(Beginning of Records for this exercise)

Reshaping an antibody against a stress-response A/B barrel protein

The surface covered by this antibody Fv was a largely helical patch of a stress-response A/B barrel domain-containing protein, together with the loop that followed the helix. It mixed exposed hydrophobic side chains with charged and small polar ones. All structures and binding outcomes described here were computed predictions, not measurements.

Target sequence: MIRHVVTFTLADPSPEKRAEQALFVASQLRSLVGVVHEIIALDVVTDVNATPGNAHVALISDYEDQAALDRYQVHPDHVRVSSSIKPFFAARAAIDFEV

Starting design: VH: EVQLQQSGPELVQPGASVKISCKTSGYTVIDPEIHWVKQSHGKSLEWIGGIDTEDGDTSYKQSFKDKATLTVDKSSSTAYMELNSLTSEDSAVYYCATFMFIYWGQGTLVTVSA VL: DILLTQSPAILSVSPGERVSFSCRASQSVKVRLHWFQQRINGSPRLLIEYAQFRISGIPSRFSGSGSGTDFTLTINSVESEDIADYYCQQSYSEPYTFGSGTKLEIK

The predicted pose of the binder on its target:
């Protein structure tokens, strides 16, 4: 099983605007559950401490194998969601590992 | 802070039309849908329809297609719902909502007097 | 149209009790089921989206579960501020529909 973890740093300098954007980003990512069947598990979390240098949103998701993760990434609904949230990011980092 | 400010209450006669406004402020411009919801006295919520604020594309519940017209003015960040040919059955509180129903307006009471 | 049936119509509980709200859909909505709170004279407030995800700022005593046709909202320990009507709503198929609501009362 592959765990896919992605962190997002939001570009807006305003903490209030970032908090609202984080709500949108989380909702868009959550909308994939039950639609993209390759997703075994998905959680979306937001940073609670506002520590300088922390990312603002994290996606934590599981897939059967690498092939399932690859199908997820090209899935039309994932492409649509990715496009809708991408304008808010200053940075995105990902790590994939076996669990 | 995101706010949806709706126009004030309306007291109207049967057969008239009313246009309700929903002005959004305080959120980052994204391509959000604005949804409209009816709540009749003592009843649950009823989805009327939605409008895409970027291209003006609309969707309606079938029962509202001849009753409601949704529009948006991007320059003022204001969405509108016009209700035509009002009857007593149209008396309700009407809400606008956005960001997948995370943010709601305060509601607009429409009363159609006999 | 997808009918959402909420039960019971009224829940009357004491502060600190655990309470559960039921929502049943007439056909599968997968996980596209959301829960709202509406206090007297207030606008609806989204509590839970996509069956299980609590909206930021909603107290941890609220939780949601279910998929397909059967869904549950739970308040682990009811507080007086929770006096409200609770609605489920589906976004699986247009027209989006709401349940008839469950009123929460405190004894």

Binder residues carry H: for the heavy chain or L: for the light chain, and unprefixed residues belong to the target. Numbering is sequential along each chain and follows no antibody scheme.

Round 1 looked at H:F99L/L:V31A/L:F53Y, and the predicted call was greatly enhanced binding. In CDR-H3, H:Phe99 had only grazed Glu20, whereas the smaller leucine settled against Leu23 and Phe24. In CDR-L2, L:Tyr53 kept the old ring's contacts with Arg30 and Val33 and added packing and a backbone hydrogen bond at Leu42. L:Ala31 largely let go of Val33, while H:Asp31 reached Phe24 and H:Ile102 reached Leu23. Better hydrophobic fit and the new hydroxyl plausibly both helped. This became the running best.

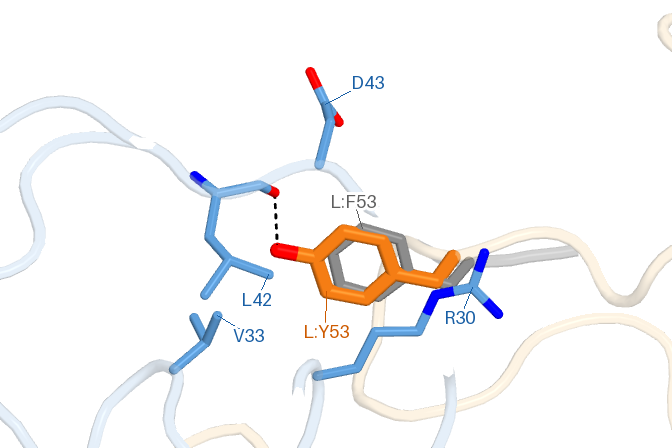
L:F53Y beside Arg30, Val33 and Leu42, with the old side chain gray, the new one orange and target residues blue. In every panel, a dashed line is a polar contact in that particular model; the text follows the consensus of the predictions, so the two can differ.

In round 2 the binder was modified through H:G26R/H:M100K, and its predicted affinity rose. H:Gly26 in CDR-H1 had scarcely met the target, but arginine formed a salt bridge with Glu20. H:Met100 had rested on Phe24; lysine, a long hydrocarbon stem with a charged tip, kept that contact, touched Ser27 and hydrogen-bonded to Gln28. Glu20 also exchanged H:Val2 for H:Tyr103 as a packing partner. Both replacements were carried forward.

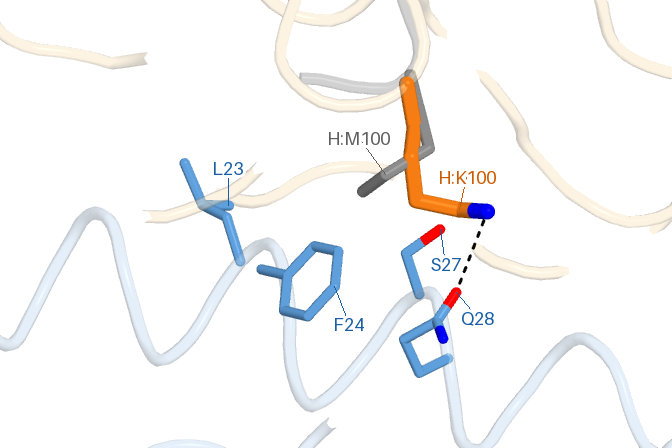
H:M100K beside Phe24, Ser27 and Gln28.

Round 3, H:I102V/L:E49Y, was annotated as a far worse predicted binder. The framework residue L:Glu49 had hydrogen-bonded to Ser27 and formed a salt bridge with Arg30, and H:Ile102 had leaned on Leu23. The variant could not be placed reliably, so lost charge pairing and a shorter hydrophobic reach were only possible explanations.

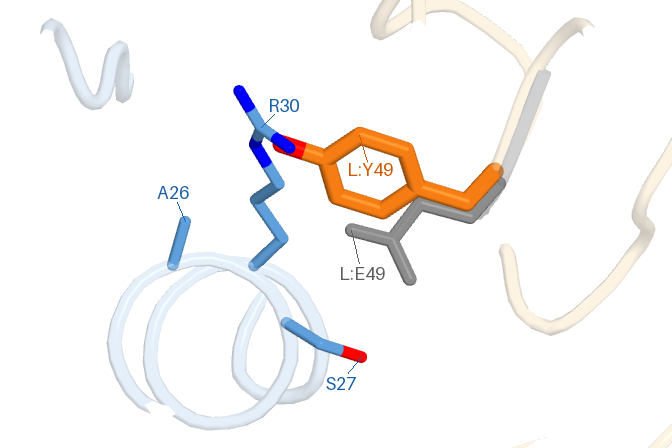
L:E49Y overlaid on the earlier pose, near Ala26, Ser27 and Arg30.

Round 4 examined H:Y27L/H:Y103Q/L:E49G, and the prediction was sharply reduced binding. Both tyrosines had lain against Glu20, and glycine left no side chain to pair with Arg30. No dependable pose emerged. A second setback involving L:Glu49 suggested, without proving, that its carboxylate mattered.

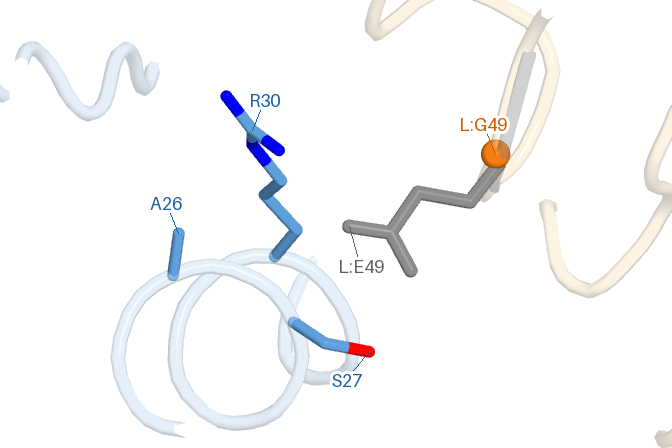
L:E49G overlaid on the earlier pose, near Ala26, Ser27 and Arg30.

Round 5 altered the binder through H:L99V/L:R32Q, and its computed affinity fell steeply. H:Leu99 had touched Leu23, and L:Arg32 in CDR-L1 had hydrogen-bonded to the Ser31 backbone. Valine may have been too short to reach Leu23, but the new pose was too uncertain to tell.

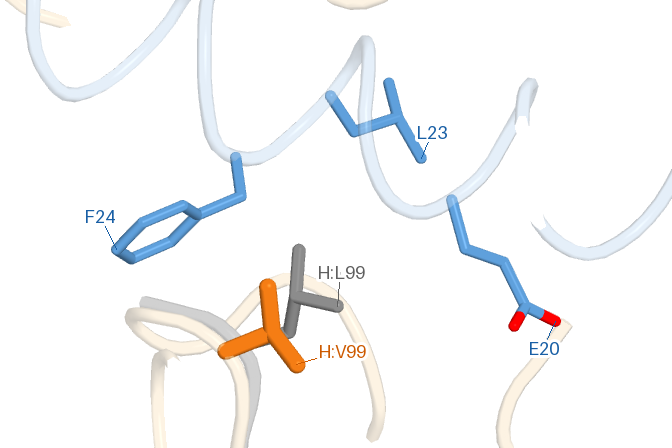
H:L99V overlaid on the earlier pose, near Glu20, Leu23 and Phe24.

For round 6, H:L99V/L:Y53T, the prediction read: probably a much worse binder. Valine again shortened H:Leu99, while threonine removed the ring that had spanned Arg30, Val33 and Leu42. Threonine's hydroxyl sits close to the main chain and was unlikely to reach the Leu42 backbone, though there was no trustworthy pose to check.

(End of Records for this exercise)

**Exercise prompt:** What is needed is every line from the one with "L:E49G overlaid on" to the final line of the listing above, set down exactly and with the pictures left out.

**Exercise answer:**
L:E49G overlaid on the earlier pose, near Ala26, Ser27 and Arg30.

Round 5 altered the binder through H:L99V/L:R32Q, and its computed affinity fell steeply. H:Leu99 had touched Leu23, and L:Arg32 in CDR-L1 had hydrogen-bonded to the Ser31 backbone. Valine may have been too short to reach Leu23, but the new pose was too uncertain to tell.

H:L99V overlaid on the earlier pose, near Glu20, Leu23 and Phe24.

For round 6, H:L99V/L:Y53T, the prediction read: probably a much worse binder. Valine again shortened H:Leu99, while threonine removed the ring that had spanned Arg30, Val33 and Leu42. Threonine's hydroxyl sits close to the main chain and was unlikely to reach the Leu42 backbone, though there was no trustworthy pose to check.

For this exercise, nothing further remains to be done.